Creative Commons Licensed Photo by 'Playingwithbrushes'
I remember my first kiss, 6th grade, first “boyfriend.” We agreed to meet in a neighborhood park to exchange Christmas gifts, to the ignorance of our parents, of course. Standing in the snow, he gave me my first awkward and disappointing peck on the lips. The “relationship” didn’t last long after that.
Thankfully, my experience with kissing didn’t end there, and I remember plenty of pleasurable make-outs in high school and college. It was an evolution from pecks to lip sucking to french kissing. But somewhere along the line of relationships I lost the desire to kiss. Well, not kissing in general, rather the passion to really connect through tongue and lips just dissipated somehow.

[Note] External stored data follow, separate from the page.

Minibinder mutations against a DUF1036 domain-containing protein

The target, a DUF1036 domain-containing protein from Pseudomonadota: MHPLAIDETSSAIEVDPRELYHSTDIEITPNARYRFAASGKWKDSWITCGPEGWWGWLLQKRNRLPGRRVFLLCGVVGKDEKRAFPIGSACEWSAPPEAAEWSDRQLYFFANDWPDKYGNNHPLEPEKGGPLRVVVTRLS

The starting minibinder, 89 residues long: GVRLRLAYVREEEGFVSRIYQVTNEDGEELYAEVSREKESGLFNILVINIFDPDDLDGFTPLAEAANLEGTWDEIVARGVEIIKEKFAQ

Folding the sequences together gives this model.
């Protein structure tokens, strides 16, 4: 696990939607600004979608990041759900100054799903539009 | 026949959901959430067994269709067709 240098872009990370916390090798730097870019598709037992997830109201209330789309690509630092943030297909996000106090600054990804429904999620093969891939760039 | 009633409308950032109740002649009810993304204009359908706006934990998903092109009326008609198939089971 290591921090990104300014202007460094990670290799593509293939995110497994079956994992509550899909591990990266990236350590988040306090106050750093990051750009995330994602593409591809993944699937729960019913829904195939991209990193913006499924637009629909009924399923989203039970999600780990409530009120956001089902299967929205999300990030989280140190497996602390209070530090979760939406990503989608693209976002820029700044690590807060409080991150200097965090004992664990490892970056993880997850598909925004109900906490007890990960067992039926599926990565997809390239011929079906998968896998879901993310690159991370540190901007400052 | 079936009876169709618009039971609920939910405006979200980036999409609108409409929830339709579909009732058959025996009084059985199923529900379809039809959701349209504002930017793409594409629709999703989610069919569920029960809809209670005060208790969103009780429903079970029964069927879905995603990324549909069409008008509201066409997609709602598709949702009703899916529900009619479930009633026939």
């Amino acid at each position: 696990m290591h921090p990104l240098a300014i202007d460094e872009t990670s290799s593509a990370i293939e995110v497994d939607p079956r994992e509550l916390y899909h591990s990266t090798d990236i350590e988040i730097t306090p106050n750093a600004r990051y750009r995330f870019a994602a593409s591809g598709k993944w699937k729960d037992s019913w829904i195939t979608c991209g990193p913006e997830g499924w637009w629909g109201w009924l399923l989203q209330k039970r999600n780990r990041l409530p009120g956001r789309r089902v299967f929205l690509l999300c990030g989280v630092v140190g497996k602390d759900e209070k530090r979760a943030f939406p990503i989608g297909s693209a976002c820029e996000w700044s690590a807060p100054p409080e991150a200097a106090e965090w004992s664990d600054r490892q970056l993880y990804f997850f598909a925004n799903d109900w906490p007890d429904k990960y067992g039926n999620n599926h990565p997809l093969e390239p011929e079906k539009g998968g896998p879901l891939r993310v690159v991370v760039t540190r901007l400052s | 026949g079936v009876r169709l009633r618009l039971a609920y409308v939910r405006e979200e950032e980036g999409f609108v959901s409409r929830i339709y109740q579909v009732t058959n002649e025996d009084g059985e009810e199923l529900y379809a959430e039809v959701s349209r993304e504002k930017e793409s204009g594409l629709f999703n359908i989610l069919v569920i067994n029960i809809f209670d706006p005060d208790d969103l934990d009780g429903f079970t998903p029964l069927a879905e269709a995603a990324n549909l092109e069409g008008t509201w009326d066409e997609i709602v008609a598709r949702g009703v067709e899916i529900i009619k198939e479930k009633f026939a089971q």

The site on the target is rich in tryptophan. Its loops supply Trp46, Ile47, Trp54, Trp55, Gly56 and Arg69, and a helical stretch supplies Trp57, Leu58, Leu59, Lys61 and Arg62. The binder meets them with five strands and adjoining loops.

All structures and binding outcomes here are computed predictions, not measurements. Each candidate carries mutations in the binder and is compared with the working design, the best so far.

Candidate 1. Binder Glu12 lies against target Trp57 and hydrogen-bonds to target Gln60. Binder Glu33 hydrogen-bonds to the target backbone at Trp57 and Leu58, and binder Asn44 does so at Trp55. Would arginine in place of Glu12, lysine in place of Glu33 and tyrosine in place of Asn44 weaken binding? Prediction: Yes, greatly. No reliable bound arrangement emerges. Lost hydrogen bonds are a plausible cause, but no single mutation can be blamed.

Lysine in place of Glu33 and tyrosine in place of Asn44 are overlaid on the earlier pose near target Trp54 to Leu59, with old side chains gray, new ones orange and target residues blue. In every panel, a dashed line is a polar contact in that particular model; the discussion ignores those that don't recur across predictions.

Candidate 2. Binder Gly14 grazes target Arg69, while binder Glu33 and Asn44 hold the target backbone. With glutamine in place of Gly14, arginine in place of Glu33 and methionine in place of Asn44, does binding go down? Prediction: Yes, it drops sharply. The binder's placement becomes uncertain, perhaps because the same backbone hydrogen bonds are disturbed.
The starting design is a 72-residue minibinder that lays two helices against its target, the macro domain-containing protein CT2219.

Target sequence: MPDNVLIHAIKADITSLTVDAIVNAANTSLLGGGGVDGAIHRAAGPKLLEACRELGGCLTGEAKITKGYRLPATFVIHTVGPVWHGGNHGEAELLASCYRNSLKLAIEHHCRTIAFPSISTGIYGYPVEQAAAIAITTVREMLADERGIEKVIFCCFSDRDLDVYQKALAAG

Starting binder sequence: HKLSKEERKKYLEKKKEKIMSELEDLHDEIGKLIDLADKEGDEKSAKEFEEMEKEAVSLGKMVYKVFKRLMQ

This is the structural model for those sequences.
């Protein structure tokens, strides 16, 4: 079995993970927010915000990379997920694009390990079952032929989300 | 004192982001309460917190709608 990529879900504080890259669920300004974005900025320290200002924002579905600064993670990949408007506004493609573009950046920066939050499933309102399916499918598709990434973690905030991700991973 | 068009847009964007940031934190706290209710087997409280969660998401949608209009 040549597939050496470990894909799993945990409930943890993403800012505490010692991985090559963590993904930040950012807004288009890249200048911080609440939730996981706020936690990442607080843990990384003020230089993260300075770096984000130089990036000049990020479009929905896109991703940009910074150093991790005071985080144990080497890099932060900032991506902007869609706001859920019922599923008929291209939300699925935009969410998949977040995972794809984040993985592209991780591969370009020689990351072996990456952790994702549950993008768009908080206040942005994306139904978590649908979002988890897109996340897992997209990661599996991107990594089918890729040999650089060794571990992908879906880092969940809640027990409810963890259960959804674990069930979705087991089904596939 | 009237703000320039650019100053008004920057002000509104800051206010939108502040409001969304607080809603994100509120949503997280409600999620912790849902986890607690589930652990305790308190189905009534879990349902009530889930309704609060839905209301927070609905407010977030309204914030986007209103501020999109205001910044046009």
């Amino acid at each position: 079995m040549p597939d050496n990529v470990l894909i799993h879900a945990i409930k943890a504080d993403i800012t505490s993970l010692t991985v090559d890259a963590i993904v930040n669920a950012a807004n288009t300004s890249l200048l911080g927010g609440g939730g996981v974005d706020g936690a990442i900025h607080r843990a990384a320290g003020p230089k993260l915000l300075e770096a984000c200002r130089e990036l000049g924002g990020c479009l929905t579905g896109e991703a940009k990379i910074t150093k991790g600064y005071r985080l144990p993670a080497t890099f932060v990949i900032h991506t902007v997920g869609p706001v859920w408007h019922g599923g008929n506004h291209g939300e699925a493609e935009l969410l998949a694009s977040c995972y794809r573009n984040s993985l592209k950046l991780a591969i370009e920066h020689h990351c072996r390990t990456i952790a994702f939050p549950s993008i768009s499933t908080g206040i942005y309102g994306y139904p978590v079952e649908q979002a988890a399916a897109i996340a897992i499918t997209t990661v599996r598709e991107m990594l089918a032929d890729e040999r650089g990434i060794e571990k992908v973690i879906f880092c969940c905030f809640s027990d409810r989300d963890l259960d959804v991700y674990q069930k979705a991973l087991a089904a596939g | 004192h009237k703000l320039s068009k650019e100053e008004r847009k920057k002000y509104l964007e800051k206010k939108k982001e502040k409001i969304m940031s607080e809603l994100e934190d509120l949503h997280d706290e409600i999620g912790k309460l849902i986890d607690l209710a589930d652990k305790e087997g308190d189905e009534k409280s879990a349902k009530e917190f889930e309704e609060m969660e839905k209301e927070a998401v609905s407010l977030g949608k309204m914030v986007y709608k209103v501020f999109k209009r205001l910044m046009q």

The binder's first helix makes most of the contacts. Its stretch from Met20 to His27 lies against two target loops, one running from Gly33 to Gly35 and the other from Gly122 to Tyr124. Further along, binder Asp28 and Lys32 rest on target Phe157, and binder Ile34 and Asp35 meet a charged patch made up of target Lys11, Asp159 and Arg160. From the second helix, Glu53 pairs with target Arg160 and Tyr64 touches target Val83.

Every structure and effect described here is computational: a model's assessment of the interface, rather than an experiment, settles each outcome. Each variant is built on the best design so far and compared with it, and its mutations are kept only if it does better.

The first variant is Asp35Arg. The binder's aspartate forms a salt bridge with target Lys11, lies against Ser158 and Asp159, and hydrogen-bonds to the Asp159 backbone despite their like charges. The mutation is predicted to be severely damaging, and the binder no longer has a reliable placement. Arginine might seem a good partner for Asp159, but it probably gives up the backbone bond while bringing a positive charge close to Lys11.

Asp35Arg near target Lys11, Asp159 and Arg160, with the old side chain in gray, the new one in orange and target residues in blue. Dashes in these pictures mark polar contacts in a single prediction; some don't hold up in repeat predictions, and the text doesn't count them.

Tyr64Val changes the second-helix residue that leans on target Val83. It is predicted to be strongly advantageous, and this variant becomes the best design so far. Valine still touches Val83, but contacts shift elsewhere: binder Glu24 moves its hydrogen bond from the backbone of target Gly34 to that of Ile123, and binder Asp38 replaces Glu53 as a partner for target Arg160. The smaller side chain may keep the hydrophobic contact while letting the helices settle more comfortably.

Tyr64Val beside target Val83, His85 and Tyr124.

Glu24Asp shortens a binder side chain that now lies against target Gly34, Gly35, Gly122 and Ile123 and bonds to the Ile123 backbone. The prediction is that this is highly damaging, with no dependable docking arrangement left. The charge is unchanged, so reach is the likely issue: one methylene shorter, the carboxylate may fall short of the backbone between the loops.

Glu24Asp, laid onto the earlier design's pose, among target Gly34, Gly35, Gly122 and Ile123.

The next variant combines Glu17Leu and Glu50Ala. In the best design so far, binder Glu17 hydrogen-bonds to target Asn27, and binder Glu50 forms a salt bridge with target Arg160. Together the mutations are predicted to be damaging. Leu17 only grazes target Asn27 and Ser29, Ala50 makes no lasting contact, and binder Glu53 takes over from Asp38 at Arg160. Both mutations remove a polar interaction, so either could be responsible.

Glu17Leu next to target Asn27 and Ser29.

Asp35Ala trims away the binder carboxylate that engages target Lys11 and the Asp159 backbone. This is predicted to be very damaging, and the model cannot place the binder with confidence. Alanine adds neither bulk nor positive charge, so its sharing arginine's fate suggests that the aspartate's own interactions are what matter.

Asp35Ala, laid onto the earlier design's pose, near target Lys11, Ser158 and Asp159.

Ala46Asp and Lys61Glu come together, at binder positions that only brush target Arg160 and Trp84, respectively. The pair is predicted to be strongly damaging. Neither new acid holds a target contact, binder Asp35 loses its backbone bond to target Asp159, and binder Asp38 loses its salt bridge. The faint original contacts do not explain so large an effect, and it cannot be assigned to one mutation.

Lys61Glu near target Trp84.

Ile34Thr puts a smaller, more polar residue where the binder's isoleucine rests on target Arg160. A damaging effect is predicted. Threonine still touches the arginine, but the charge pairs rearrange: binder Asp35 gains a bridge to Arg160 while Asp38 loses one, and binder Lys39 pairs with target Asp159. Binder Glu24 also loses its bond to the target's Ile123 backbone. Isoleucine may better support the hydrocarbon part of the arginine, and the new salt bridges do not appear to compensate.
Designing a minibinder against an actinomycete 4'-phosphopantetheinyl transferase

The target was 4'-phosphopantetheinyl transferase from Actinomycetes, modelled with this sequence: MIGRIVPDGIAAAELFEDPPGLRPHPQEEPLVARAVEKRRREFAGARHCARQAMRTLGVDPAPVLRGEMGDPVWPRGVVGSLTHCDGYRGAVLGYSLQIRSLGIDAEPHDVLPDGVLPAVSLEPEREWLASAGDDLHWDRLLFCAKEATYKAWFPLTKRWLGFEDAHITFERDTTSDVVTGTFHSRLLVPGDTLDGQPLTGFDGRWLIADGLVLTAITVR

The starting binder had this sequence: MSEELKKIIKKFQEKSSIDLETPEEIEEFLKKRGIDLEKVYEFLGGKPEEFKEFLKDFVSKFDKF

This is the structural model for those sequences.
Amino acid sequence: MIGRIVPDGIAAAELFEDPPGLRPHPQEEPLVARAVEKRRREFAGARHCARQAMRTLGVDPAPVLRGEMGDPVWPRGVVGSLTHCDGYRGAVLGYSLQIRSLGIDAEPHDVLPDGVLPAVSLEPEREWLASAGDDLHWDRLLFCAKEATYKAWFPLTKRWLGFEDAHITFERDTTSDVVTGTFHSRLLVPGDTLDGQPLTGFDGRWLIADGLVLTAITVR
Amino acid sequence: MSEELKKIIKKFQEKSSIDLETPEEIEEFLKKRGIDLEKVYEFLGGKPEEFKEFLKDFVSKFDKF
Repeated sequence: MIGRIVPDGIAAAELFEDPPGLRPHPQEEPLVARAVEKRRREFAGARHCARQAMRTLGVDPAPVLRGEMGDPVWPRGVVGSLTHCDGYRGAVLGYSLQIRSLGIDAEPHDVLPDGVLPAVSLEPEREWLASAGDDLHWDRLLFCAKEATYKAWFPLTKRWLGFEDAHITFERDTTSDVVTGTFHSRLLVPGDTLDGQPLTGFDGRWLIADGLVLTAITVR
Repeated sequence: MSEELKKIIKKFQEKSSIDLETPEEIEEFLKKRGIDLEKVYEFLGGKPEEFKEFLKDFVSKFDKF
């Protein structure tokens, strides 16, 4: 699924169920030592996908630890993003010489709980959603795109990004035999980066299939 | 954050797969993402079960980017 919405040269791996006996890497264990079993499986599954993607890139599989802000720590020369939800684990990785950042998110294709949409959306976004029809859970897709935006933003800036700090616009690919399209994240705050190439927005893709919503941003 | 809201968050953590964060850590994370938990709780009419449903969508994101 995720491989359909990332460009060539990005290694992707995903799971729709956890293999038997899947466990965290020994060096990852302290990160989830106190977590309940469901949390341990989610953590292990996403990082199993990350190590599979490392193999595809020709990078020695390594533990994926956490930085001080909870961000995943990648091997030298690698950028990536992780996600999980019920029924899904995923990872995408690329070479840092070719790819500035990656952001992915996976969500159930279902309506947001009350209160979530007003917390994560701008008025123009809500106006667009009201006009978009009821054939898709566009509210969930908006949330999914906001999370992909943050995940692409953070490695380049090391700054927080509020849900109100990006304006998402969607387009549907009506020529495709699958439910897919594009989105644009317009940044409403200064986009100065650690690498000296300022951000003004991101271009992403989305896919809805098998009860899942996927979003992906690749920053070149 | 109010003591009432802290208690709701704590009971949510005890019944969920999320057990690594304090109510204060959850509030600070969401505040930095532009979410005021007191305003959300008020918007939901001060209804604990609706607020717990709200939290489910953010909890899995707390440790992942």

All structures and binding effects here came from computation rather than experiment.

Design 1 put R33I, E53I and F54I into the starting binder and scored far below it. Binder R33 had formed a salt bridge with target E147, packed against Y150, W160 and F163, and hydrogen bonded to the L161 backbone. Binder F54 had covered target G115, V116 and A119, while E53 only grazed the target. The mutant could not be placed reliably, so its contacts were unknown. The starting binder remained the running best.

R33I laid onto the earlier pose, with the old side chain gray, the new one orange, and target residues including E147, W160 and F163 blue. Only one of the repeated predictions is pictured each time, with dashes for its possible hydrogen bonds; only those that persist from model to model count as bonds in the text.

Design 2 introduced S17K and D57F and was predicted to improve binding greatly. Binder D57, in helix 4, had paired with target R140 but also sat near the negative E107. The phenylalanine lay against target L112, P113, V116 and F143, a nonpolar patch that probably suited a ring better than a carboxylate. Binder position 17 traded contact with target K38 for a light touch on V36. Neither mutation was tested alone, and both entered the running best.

Turns out my disinterest in smooching may have significantly affected the way my co-kissers viewed our potential in a relationship. We’ve all been there... attracted to someone, only to find later in the heat of the moment suddenly the attraction is inexplicably gone. I’m not talking about bad kissers (though there are plenty of those out there) but rather a feeling of unfulfilled expectation.
In a study by Gordon G. Gallup and his colleagues, 59 percent of men and 66 percent of women polled “admitted that there had been times when they were attracted to someone only to find that their interest evaporated after their first kiss. The ‘bad’ kisses had no particular flaws; they simply didn’t feel right.” Many theories offer explanations as to why this may be (think pheromones, etc.), but I’m going with Gallup on this one.
He hypothesizes that people subconsciously use kissing as a way to gauge the potential for mating and commitment. Even in a relationship, men use kissing to determine their chances of getting laid; women let their lips decide whether or not a man is likely to stick around. So if your smooching isn’t quite up to par, it’s something to keep in mind if you intend to continue your relationship.
In retrospect, I think my canoodling deficiency was exactly what I needed. I wasn’t looking to get serious at the time. Habits are hard to break though... When my significant other asked me why I didn’t like to kiss, I realized I had grown accustomed to shallow pecks and needed to remedy the quirk I’d developed.